Stored dataset items |
::::::::

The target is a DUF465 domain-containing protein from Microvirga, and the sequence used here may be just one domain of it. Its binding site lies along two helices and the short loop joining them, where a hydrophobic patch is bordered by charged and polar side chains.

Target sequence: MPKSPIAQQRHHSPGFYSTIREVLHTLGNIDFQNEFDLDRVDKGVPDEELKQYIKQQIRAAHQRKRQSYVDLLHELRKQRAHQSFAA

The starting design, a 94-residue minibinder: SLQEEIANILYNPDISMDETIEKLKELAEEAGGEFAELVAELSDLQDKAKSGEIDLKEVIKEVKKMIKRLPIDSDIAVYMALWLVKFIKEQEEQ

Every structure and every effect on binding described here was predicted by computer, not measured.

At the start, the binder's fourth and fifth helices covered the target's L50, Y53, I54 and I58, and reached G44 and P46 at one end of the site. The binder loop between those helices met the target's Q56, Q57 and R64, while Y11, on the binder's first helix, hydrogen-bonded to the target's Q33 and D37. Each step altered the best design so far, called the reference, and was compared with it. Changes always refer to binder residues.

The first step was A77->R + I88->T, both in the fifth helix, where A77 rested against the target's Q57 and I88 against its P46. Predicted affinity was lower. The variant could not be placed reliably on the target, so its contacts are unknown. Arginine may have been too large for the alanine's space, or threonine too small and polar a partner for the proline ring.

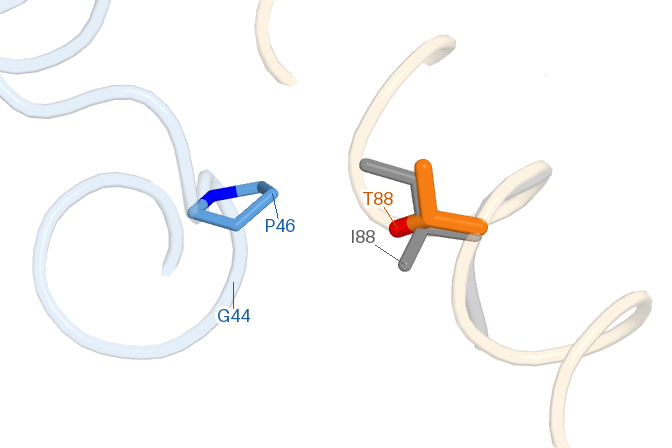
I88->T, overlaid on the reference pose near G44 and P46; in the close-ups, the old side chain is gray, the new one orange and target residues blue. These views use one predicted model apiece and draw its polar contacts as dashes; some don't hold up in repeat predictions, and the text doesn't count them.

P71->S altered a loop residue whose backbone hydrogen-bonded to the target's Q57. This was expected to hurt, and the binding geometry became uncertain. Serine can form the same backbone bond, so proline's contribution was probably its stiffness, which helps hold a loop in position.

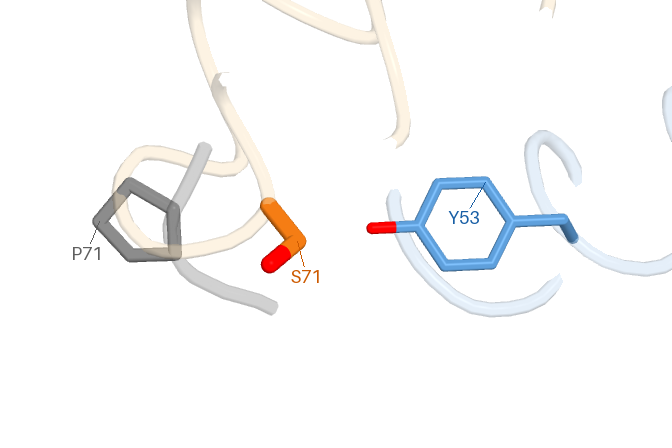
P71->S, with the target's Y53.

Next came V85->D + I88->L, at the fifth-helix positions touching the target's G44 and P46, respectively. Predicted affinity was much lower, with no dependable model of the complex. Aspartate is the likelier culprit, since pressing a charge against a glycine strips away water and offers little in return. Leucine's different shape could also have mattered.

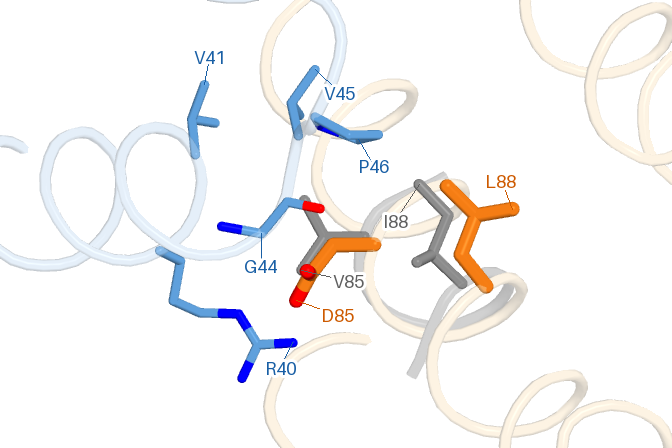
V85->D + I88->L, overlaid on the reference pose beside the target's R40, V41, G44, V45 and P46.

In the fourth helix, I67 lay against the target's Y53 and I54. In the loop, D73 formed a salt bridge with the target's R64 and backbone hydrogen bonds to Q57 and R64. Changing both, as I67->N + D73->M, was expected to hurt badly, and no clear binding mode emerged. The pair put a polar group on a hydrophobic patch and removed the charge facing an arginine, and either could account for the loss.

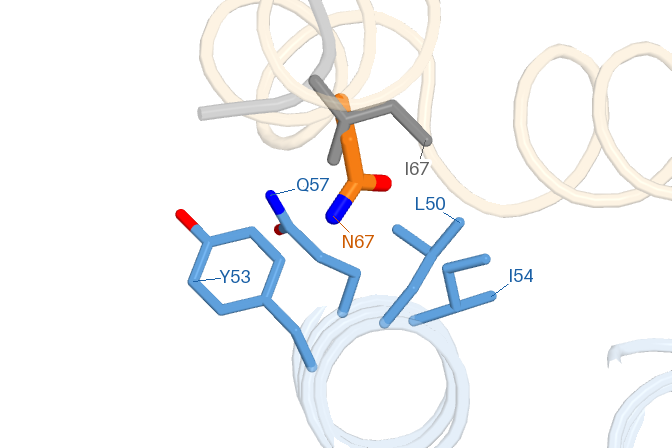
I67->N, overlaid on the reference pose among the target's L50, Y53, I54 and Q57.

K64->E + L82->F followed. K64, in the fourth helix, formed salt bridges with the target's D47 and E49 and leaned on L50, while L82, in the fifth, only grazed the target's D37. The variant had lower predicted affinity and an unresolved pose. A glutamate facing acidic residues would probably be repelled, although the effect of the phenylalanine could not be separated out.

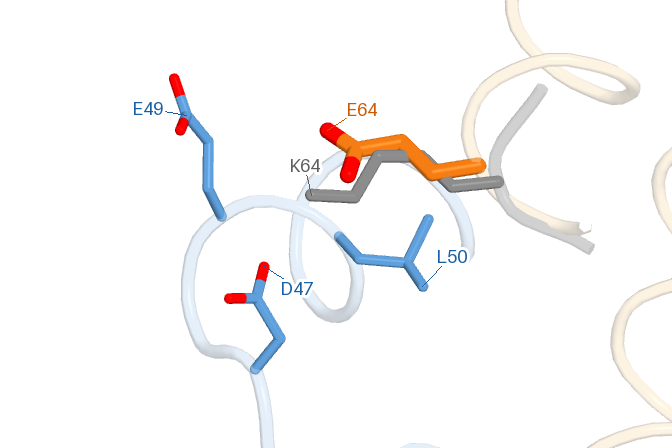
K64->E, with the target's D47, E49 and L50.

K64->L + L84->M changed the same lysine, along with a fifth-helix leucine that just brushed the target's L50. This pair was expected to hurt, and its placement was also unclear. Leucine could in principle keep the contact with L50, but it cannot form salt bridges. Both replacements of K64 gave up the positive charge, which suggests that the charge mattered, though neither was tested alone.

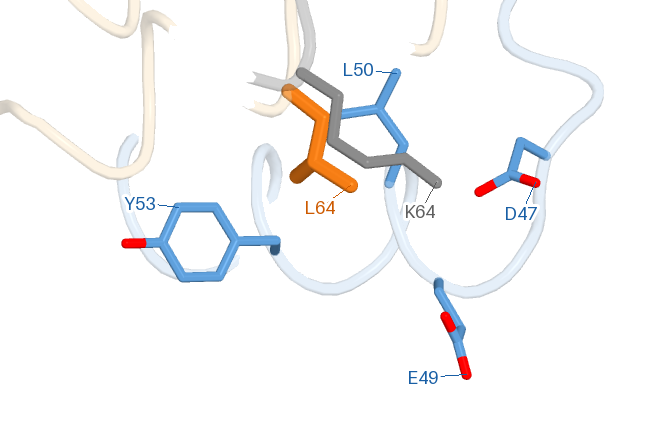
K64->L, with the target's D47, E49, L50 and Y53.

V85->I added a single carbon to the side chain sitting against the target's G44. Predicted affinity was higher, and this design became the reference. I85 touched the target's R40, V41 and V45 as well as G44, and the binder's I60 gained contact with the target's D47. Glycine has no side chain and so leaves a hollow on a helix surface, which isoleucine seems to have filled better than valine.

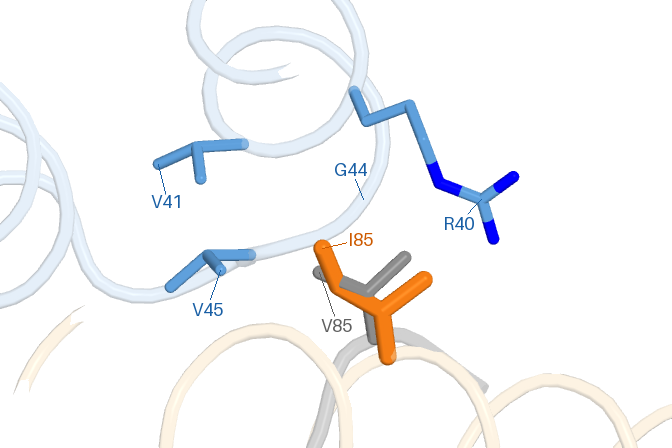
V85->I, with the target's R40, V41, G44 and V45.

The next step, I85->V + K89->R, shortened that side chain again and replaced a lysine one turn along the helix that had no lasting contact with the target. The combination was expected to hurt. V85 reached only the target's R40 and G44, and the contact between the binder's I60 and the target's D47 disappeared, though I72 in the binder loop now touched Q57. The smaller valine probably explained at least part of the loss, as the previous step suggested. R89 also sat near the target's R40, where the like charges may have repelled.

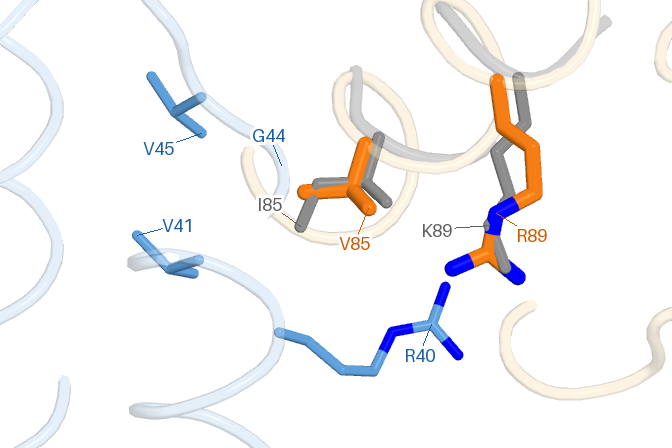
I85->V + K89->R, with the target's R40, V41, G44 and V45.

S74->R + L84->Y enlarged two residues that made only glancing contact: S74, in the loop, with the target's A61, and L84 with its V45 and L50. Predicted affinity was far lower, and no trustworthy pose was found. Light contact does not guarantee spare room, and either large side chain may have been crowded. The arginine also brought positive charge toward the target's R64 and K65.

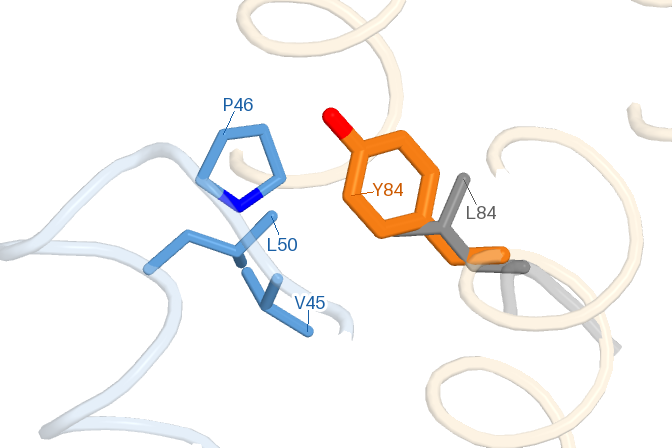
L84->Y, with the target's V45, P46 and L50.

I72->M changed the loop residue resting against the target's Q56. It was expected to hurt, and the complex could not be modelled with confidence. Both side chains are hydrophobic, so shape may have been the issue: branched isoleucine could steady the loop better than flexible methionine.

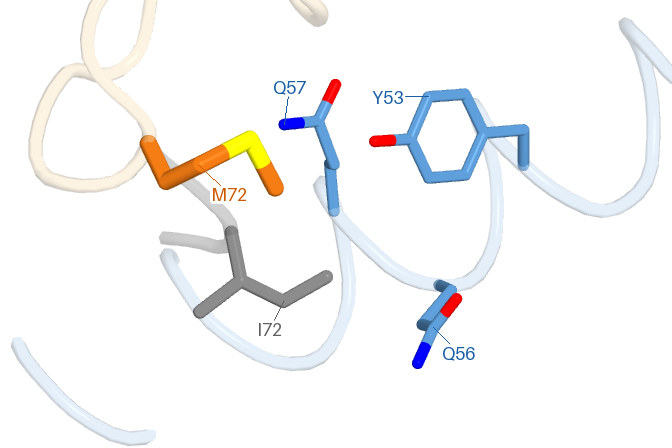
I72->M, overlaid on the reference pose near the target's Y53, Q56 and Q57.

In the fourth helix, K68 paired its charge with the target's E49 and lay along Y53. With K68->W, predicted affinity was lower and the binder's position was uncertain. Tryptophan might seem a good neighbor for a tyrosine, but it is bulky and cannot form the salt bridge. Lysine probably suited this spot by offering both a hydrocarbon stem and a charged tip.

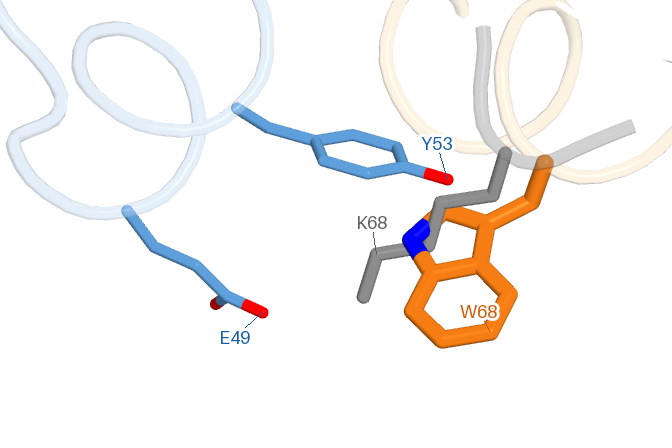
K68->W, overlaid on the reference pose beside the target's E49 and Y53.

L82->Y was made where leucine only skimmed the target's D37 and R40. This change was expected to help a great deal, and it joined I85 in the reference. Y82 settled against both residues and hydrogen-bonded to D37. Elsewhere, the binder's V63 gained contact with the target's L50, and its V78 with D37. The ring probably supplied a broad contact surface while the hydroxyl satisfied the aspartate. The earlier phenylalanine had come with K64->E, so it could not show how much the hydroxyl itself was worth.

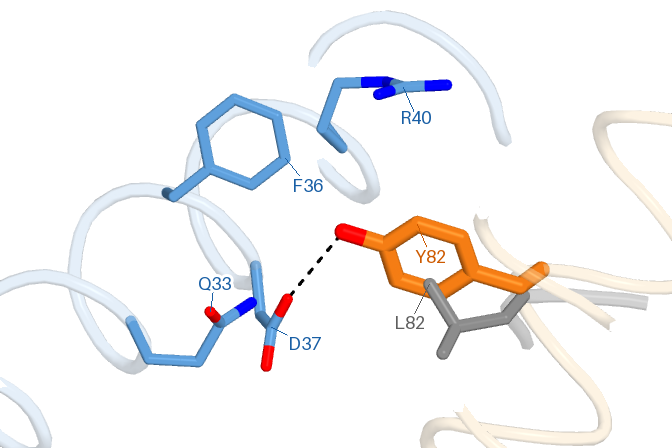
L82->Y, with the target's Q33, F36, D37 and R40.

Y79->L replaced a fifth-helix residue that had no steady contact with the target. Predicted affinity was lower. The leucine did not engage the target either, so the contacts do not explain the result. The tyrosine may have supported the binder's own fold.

::::::::

Your copy should match every record exactly and contain no pictures.

Answer to the exercise |
The target is a DUF465 domain-containing protein from Microvirga, and the sequence used here may be just one domain of it. Its binding site lies along two helices and the short loop joining them, where a hydrophobic patch is bordered by charged and polar side chains.

Target sequence: MPKSPIAQQRHHSPGFYSTIREVLHTLGNIDFQNEFDLDRVDKGVPDEELKQYIKQQIRAAHQRKRQSYVDLLHELRKQRAHQSFAA

The starting design, a 94-residue minibinder: SLQEEIANILYNPDISMDETIEKLKELAEEAGGEFAELVAELSDLQDKAKSGEIDLKEVIKEVKKMIKRLPIDSDIAVYMALWLVKFIKEQEEQ

Every structure and every effect on binding described here was predicted by computer, not measured.

At the start, the binder's fourth and fifth helices covered the target's L50, Y53, I54 and I58, and reached G44 and P46 at one end of the site. The binder loop between those helices met the target's Q56, Q57 and R64, while Y11, on the binder's first helix, hydrogen-bonded to the target's Q33 and D37. Each step altered the best design so far, called the reference, and was compared with it. Changes always refer to binder residues.

The first step was A77->R + I88->T, both in the fifth helix, where A77 rested against the target's Q57 and I88 against its P46. Predicted affinity was lower. The variant could not be placed reliably on the target, so its contacts are unknown. Arginine may have been too large for the alanine's space, or threonine too small and polar a partner for the proline ring.

I88->T, overlaid on the reference pose near G44 and P46; in the close-ups, the old side chain is gray, the new one orange and target residues blue. These views use one predicted model apiece and draw its polar contacts as dashes; some don't hold up in repeat predictions, and the text doesn't count them.

P71->S altered a loop residue whose backbone hydrogen-bonded to the target's Q57. This was expected to hurt, and the binding geometry became uncertain. Serine can form the same backbone bond, so proline's contribution was probably its stiffness, which helps hold a loop in position.

P71->S, with the target's Y53.

Next came V85->D + I88->L, at the fifth-helix positions touching the target's G44 and P46, respectively. Predicted affinity was much lower, with no dependable model of the complex. Aspartate is the likelier culprit, since pressing a charge against a glycine strips away water and offers little in return. Leucine's different shape could also have mattered.

V85->D + I88->L, overlaid on the reference pose beside the target's R40, V41, G44, V45 and P46.

In the fourth helix, I67 lay against the target's Y53 and I54. In the loop, D73 formed a salt bridge with the target's R64 and backbone hydrogen bonds to Q57 and R64. Changing both, as I67->N + D73->M, was expected to hurt badly, and no clear binding mode emerged. The pair put a polar group on a hydrophobic patch and removed the charge facing an arginine, and either could account for the loss.

I67->N, overlaid on the reference pose among the target's L50, Y53, I54 and Q57.

K64->E + L82->F followed. K64, in the fourth helix, formed salt bridges with the target's D47 and E49 and leaned on L50, while L82, in the fifth, only grazed the target's D37. The variant had lower predicted affinity and an unresolved pose. A glutamate facing acidic residues would probably be repelled, although the effect of the phenylalanine could not be separated out.

K64->E, with the target's D47, E49 and L50.

K64->L + L84->M changed the same lysine, along with a fifth-helix leucine that just brushed the target's L50. This pair was expected to hurt, and its placement was also unclear. Leucine could in principle keep the contact with L50, but it cannot form salt bridges. Both replacements of K64 gave up the positive charge, which suggests that the charge mattered, though neither was tested alone.

K64->L, with the target's D47, E49, L50 and Y53.

V85->I added a single carbon to the side chain sitting against the target's G44. Predicted affinity was higher, and this design became the reference. I85 touched the target's R40, V41 and V45 as well as G44, and the binder's I60 gained contact with the target's D47. Glycine has no side chain and so leaves a hollow on a helix surface, which isoleucine seems to have filled better than valine.

V85->I, with the target's R40, V41, G44 and V45.

The next step, I85->V + K89->R, shortened that side chain again and replaced a lysine one turn along the helix that had no lasting contact with the target. The combination was expected to hurt. V85 reached only the target's R40 and G44, and the contact between the binder's I60 and the target's D47 disappeared, though I72 in the binder loop now touched Q57. The smaller valine probably explained at least part of the loss, as the previous step suggested. R89 also sat near the target's R40, where the like charges may have repelled.

I85->V + K89->R, with the target's R40, V41, G44 and V45.

S74->R + L84->Y enlarged two residues that made only glancing contact: S74, in the loop, with the target's A61, and L84 with its V45 and L50. Predicted affinity was far lower, and no trustworthy pose was found. Light contact does not guarantee spare room, and either large side chain may have been crowded. The arginine also brought positive charge toward the target's R64 and K65.

L84->Y, with the target's V45, P46 and L50.

I72->M changed the loop residue resting against the target's Q56. It was expected to hurt, and the complex could not be modelled with confidence. Both side chains are hydrophobic, so shape may have been the issue: branched isoleucine could steady the loop better than flexible methionine.

I72->M, overlaid on the reference pose near the target's Y53, Q56 and Q57.

In the fourth helix, K68 paired its charge with the target's E49 and lay along Y53. With K68->W, predicted affinity was lower and the binder's position was uncertain. Tryptophan might seem a good neighbor for a tyrosine, but it is bulky and cannot form the salt bridge. Lysine probably suited this spot by offering both a hydrocarbon stem and a charged tip.

K68->W, overlaid on the reference pose beside the target's E49 and Y53.

L82->Y was made where leucine only skimmed the target's D37 and R40. This change was expected to help a great deal, and it joined I85 in the reference. Y82 settled against both residues and hydrogen-bonded to D37. Elsewhere, the binder's V63 gained contact with the target's L50, and its V78 with D37. The ring probably supplied a broad contact surface while the hydroxyl satisfied the aspartate. The earlier phenylalanine had come with K64->E, so it could not show how much the hydroxyl itself was worth.

L82->Y, with the target's Q33, F36, D37 and R40.

Y79->L replaced a fifth-helix residue that had no steady contact with the target. Predicted affinity was lower. The leucine did not engage the target either, so the contacts do not explain the result. The tyrosine may have supported the binder's own fold.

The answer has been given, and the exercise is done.